The Data Link layer has the job putting the bits in the correct order for sending out on the wire. The Data Link layer has the job of organizing the data in a frame. The frame consists of sections called fields. Each field will have a specific function such as Destination Address which identifies the host for which the data is being sent to. Other fields will be used for synchronizing source and destination clocks and others for error checking.

Fig. 1 Data Link Layer

The Data Link layer resides in the firmware layer of the network interface card. Firmware is software that is burnt into a read only memory. The node will have a unique address that identifies it from all other nodes. This address is called a physical address because it is burnt into the firmware. Ethernet network interface cards' unique address is typically called a MAC address after a Data Link sub-layer called the Media Access Control (MAC) layer.

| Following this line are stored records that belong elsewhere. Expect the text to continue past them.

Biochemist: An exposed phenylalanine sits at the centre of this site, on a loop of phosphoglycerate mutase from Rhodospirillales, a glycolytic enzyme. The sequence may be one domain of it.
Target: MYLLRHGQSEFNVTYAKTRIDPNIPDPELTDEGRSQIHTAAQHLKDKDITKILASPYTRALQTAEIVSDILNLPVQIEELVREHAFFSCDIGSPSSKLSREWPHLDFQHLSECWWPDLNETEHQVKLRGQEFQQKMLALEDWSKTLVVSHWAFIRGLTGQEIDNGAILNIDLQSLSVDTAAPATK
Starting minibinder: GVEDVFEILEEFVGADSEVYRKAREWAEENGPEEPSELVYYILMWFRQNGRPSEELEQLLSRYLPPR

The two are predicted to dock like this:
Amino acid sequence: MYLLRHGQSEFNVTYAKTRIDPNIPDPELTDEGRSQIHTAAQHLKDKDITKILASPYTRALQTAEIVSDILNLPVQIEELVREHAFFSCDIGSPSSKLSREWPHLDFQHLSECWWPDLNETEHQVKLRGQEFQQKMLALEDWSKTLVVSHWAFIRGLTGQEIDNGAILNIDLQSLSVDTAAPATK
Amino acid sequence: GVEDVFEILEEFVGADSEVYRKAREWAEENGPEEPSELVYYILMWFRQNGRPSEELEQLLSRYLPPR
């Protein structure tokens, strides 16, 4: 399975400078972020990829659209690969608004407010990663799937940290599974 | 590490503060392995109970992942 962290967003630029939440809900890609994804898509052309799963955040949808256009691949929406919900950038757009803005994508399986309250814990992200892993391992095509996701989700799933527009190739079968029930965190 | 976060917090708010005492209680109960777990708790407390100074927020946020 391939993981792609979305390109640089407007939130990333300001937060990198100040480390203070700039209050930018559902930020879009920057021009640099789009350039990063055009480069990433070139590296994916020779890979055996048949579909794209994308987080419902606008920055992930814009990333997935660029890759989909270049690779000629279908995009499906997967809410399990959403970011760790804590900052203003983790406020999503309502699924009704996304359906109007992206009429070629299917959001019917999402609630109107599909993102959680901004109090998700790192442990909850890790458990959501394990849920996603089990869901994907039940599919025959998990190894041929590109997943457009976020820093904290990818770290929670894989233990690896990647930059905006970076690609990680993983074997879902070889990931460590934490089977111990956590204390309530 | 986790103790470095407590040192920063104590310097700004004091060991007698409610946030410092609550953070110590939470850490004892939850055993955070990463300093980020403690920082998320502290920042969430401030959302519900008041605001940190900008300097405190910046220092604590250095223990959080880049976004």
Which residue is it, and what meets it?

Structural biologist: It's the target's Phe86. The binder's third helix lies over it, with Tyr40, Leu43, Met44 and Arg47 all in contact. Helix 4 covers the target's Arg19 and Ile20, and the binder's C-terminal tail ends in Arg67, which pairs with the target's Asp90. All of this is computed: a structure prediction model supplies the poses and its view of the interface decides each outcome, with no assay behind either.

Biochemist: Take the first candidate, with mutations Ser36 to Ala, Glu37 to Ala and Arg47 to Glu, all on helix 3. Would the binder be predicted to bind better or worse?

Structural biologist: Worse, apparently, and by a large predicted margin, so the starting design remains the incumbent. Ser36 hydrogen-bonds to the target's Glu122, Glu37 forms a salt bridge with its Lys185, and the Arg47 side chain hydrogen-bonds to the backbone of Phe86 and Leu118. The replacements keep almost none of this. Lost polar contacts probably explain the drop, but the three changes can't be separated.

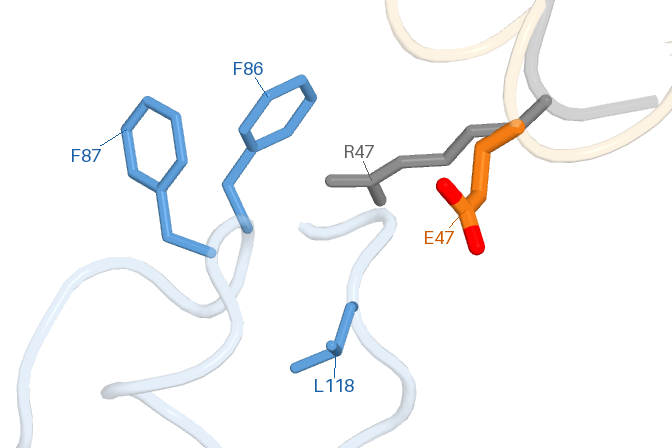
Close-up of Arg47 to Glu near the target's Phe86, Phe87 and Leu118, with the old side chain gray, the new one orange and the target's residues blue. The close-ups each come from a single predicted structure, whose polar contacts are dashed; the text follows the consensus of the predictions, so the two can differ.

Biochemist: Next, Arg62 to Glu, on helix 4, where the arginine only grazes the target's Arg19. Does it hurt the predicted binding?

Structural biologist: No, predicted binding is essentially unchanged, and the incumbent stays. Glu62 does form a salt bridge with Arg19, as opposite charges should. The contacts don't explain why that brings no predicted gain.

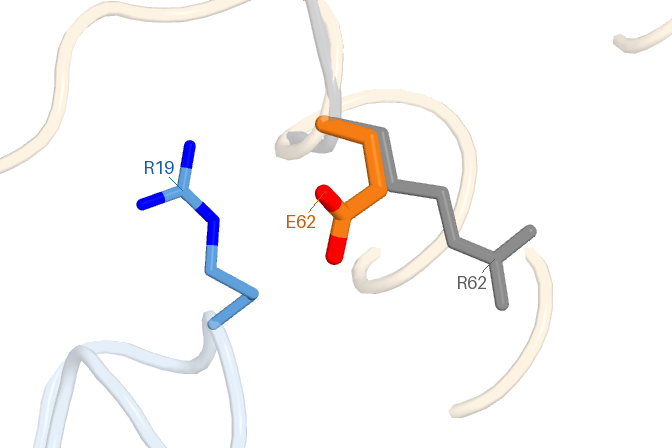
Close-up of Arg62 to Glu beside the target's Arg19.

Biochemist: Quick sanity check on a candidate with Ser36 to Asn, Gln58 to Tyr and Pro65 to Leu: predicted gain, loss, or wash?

The Data Link layer takes the packets and puts them into frames of bits: 1s and 0s for transmission and assembles received frames into packets. The Data Link layer works at the bit level and is concerned about bit sequence. Error checking is at the bit level and frames with errors are discarded and a request for re-transmission is sent out.

The Layer 2 - Data Link Layer is divided into the following subsections:

Synchronous Communications - Synchronous transmission is a method of data communication that requires the source and destination to synchronize their clocks together. This synchronization of the clocks can occur externally to the data information or be incorporated with the data information.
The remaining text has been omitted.